Characteristics of ethylene–air continuous rotating detonation in the cavity-based annular combustor

Abstract

Characteristics of continuous rotating detonation (CRD) in a cavity-based annular combustor are studied through three-dimensional simulations, which are solved in OpenFOAM with a skeletal chemical kinetics mechanism. The results show that the continuous rotating detonation wave (CRDW) attaches to the outer wall and detaches from the inner wall in the cavity-based annular combustor. A high-temperature recirculation zone is found in the cavity with reactive intermediate species in the cavity-based annular combustor.
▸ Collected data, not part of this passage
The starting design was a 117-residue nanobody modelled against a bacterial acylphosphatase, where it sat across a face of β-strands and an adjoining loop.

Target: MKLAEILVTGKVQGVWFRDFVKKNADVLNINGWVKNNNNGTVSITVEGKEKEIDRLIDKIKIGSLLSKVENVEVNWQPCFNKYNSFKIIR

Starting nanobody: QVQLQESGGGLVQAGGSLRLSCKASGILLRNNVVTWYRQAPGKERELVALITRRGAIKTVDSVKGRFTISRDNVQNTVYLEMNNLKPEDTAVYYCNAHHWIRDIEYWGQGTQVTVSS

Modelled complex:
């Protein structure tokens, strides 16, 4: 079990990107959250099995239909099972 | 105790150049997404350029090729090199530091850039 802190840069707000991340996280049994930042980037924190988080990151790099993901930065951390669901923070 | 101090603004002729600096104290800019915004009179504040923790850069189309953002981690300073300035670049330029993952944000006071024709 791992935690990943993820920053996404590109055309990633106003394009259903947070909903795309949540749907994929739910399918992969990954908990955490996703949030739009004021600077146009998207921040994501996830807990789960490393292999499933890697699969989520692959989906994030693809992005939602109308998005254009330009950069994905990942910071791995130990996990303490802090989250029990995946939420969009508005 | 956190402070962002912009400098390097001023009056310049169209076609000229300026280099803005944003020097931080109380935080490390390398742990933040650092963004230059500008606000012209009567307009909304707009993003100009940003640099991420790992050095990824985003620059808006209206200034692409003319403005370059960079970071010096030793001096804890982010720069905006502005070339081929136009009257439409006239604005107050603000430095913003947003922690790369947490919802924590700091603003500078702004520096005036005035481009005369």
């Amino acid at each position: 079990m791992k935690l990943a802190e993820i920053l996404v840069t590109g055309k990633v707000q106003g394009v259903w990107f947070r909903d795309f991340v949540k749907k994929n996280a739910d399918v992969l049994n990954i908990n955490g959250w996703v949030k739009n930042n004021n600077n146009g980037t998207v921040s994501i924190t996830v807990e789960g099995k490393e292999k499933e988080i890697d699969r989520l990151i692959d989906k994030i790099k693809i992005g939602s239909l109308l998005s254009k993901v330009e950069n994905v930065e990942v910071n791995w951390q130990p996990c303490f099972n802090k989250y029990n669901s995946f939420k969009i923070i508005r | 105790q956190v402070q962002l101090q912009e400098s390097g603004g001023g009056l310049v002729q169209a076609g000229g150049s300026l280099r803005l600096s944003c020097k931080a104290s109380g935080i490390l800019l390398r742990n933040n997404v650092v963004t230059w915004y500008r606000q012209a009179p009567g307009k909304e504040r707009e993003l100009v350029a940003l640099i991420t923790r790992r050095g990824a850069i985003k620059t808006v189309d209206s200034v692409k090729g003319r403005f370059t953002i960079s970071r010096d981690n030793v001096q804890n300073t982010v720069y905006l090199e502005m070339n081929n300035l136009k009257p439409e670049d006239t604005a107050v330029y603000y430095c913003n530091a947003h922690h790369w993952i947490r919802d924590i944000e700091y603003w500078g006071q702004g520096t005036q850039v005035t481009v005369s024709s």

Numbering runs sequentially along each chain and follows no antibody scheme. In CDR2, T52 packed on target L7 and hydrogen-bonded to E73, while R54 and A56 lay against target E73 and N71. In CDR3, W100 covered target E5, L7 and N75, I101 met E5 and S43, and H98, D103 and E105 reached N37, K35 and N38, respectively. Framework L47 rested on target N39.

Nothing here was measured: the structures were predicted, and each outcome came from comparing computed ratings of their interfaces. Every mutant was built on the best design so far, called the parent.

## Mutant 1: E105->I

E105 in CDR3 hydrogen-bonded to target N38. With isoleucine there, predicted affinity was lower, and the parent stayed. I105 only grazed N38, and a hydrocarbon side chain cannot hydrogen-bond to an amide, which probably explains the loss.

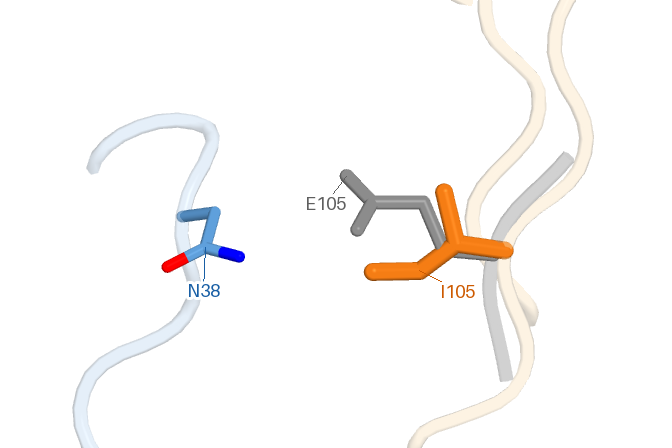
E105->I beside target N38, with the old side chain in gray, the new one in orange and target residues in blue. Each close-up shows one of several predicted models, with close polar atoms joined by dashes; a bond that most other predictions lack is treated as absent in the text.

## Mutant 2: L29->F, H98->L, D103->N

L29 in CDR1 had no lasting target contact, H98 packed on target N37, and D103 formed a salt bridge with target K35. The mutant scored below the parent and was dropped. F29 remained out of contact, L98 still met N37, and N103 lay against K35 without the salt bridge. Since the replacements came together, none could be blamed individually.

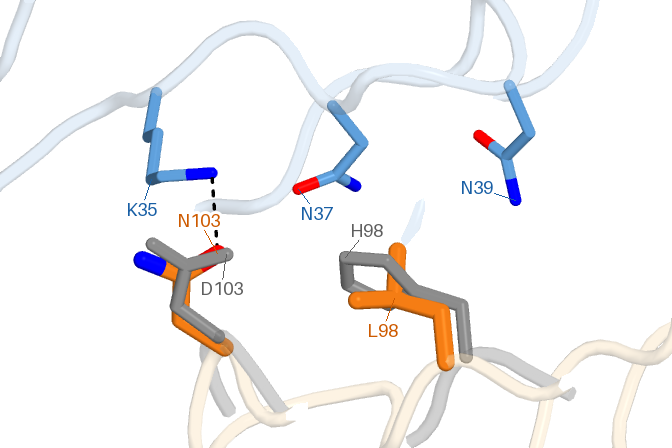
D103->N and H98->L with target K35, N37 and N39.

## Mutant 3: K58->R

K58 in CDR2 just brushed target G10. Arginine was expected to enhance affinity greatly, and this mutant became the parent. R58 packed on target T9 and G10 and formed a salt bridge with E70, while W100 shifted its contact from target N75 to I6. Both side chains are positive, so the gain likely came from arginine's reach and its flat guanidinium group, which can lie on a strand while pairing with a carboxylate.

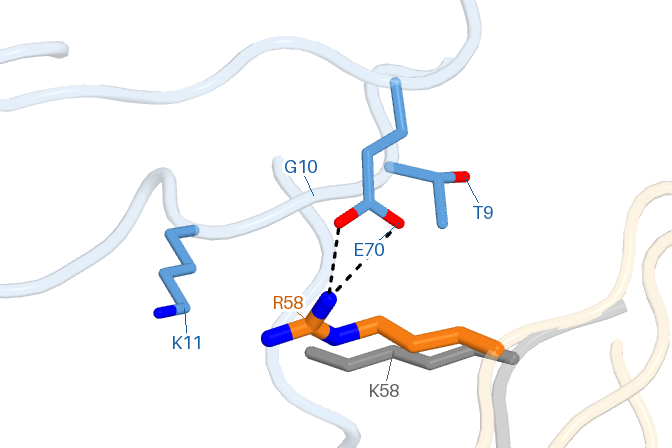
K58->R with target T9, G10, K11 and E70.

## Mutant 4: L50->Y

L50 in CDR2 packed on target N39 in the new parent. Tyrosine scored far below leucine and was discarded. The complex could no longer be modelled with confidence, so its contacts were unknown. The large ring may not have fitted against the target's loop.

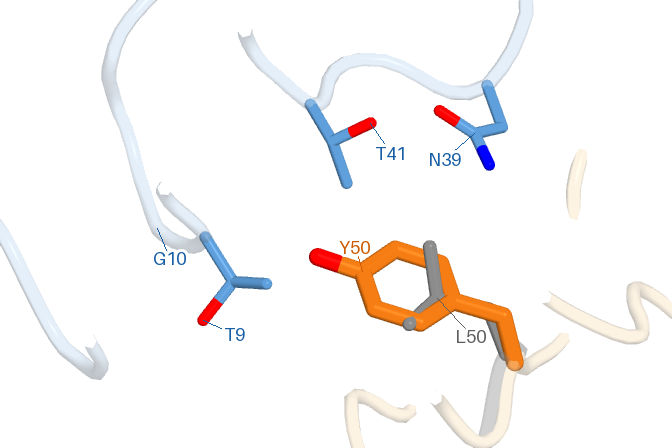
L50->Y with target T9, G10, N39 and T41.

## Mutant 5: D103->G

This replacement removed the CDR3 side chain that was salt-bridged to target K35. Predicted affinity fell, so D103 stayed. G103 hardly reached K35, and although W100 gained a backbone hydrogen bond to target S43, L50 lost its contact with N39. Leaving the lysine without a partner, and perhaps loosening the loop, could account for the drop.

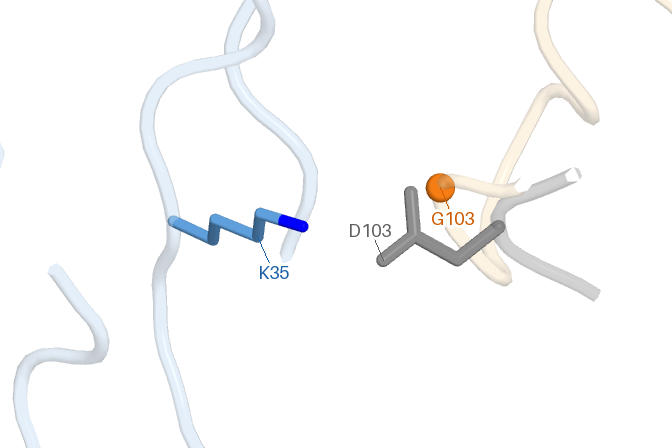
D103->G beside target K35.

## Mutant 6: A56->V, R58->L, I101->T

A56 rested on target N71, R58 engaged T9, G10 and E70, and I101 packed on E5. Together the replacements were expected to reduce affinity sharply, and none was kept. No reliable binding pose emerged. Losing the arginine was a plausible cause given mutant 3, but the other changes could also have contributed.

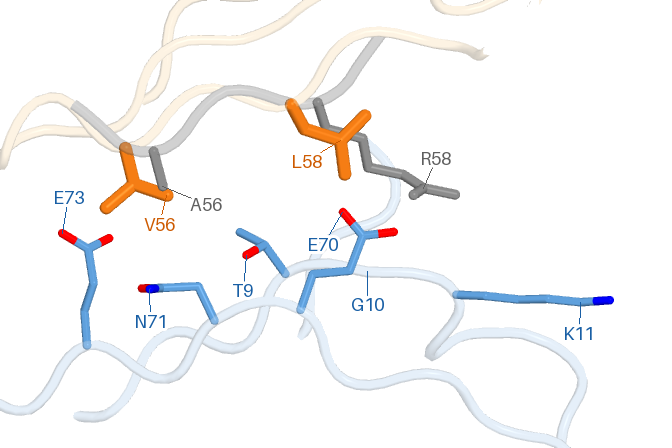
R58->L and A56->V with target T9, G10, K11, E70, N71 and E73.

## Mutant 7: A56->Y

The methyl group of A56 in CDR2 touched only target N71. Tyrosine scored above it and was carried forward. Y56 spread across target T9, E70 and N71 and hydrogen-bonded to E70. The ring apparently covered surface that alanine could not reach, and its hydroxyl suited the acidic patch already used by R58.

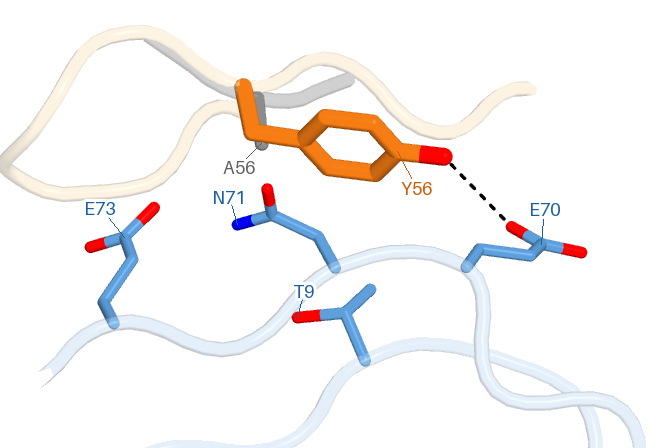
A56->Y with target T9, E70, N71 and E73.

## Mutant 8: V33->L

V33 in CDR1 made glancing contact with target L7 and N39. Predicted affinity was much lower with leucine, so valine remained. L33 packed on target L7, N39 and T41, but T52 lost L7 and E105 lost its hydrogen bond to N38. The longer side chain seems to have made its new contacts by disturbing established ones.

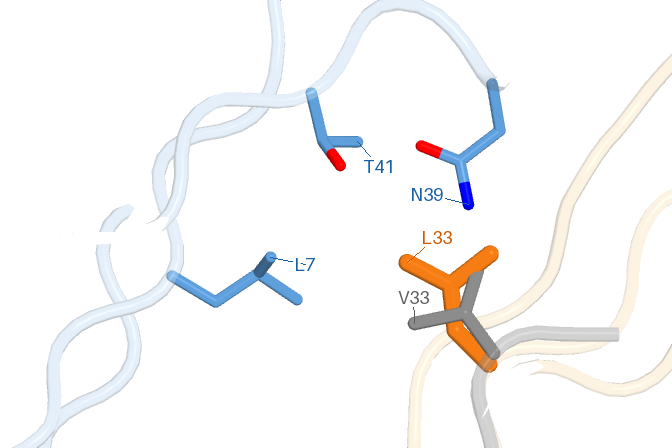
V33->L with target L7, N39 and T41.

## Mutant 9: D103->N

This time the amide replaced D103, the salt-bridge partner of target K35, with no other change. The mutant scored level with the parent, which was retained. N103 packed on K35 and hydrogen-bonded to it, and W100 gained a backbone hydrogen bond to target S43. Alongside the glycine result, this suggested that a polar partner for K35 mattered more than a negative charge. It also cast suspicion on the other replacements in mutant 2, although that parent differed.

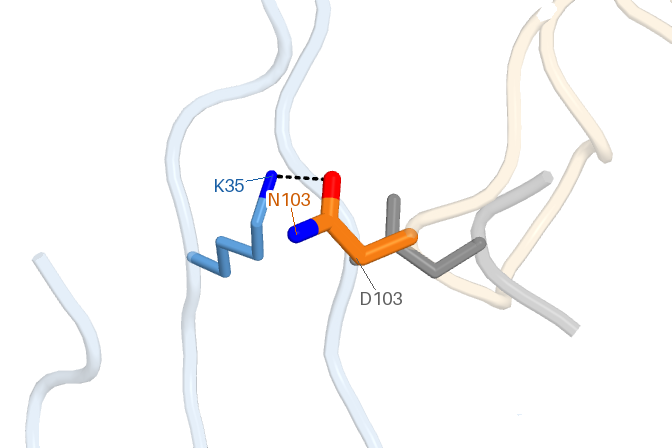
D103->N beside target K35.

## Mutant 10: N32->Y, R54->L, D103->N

The cavity is identified as a high-temperature ignition source, which provides heat and active intermediate radicals enhancing the detonability of the combustible gases in front of the CRDW. Consequently, the propagation performance, the propulsive performance, and the detonation combustion intensity are promoted in the cavity-based annular combustor. The propagation mode of the CRDW transforms from an unstable mode to a single-wave mode with the application of cavity. As the cavity deepens from 0 to 15 mm, the propagation velocity significantly increases from 923.21 to 1662.81 m/s and the fuel-based specific impulse increases from 941.91 to 1044.48 s as the cavity depth varies from 0 to 15 mm. Furthermore, the detonation-dominant combustion fraction remarkably improves from 27.21% to 62.29%.